Г-н Куртуа, разумеется, чувствовал себя уязвленным. Как так, он, первый человек в коммуне, не имел ни малейшего представления об этих свиданиях! Но настроение его испортилось еще больше, когда доктор Жандрон заметил:

— Да в свое время об этом весь Корбейль чесал языки!

Папаша Планта состроил гримасу, видимо означающую: «Я еще много чего знаю» — и продолжал повествование.

— Оттого что граф Эктор поселился в «Тенистом доле», жизнь в замке ничуть не изменилась. У г-на и г-жи Соврези появился брат, только и всего. И если Соврези в ту пору часто ездил в Париж, то лишь потому — и это ни для кого не было секретом, — что он занимался делами своего друга.

Эта идиллия продолжалась целый год. Казалось, счастье навеки поселилось под сенью «Тенистого дола».

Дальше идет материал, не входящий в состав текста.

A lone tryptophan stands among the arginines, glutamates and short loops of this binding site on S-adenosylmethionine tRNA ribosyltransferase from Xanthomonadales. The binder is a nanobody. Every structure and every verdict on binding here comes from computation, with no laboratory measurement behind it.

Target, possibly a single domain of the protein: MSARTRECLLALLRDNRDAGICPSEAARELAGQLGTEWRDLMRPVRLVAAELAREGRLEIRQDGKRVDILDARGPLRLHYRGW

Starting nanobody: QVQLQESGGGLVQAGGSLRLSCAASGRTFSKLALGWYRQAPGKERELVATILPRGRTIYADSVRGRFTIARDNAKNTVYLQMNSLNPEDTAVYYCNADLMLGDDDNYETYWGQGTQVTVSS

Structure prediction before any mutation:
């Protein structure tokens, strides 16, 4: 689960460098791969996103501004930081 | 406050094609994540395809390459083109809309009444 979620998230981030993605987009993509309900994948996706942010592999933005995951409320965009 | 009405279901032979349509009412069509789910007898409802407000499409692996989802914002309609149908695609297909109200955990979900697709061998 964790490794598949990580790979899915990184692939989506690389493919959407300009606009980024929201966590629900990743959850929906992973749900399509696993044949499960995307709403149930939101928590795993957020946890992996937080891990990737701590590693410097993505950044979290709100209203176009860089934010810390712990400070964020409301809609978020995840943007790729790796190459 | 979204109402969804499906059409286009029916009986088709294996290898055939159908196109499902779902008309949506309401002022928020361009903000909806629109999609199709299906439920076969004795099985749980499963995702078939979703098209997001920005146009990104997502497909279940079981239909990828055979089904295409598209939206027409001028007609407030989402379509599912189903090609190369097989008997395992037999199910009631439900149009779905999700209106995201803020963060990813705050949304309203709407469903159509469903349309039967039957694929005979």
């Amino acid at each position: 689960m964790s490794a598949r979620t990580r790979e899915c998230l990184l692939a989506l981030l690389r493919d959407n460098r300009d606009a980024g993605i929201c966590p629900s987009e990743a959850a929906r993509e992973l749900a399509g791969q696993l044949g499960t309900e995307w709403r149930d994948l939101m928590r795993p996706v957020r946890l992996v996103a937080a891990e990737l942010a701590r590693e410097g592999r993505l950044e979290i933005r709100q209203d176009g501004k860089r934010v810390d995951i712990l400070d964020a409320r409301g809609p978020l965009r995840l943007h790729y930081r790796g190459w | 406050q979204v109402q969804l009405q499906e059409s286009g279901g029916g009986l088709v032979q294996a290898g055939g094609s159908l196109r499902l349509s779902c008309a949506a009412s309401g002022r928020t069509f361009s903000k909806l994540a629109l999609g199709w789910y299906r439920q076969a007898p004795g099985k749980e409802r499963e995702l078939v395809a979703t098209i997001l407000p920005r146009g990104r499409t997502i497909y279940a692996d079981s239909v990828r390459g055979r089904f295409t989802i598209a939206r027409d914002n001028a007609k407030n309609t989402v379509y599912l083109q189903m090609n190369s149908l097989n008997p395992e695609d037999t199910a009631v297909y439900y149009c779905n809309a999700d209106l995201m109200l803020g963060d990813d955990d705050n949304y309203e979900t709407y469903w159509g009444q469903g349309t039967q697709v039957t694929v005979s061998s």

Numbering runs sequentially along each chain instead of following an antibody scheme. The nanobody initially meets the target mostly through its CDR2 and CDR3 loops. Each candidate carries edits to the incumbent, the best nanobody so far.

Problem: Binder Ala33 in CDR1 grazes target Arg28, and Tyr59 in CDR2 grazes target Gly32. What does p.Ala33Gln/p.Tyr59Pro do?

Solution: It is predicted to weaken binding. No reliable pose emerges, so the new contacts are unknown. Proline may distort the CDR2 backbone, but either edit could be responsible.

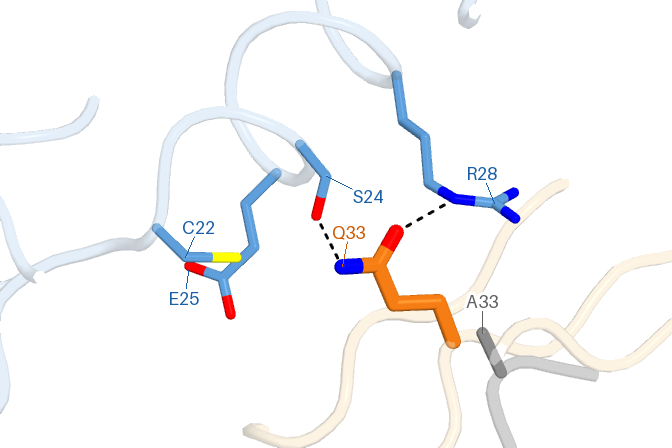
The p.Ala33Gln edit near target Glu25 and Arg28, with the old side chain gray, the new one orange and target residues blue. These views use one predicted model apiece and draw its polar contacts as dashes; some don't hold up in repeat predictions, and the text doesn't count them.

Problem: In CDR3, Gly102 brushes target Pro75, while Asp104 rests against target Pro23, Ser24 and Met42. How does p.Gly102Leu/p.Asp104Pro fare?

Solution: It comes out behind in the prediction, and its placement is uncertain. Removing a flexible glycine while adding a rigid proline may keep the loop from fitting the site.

Но, увы, однажды вечером, вернувшись с охоты на болотах, Соврези почувствовал себя настолько плохо, что ему пришлось лечь в постель. Послали за врачом. К сожалению, то был не наш друг доктор Жандрон. Он установил воспаление легких.

Соврези был молод, могуч, как дуб, так что поначалу никто не встревожился. И действительно, через две недели он был уже на ногах. Однако не поберегся и снова слег.

Примерно через месяц он выздоровел, но неделю спустя болезнь возобновилась, и на этот раз в такой тяжелой форме, что начали опасаться печального исхода.

Но зато как ярко проявились во время этой нескончаемой болезни любовь жены и привязанность друга! Никогда ни один больной не был окружен подобной заботой, не получал стольких доказательств безмерной и неподдельной преданности. Днем и ночью Соврези видел у своего изголовья либо жену, либо друга. У него бывали часы страданий, но не было ни минуты скуки. И всем, кто приходил его навестить, он неизменно повторял, что готов благословлять свой недуг.

Мне, например, он сказал: «Не заболей я, мне бы никогда не узнать, как меня любят».

— Эти же слова, — вмешался мэр, — он сотни раз повторял и мне, и госпоже Куртуа, и моей старшей дочери Лоранс.

— Однако болезнь Соврези, — продолжал папаша Планта, — оказалась из тех, перед какими бессильны и знания опытнейших врачей, и заботы самых преданных сиделок.

Соврези, если верить ему, не очень страдал, он просто таял на глазах, превращаясь в собственную тень. И вот наконец он умер ночью, в третьем часу, на руках жены и друга.

До последней минуты он сохранял ясность мысли. Примерно за час до того, как испустить последний вздох, он попросил разбудить и созвать слуг. Когда они собрались у его ложа, он взял руку жены, вложил ее в руку графа де Тремореля и заставил их поклясться, что, когда его не станет, они поженятся.

Берта и Эктор пытались протестовать, однако он настаивал, умолял, заклинал, твердя, что их отказ отравляет его предсмертные мгновения, и они вынуждены были уступить.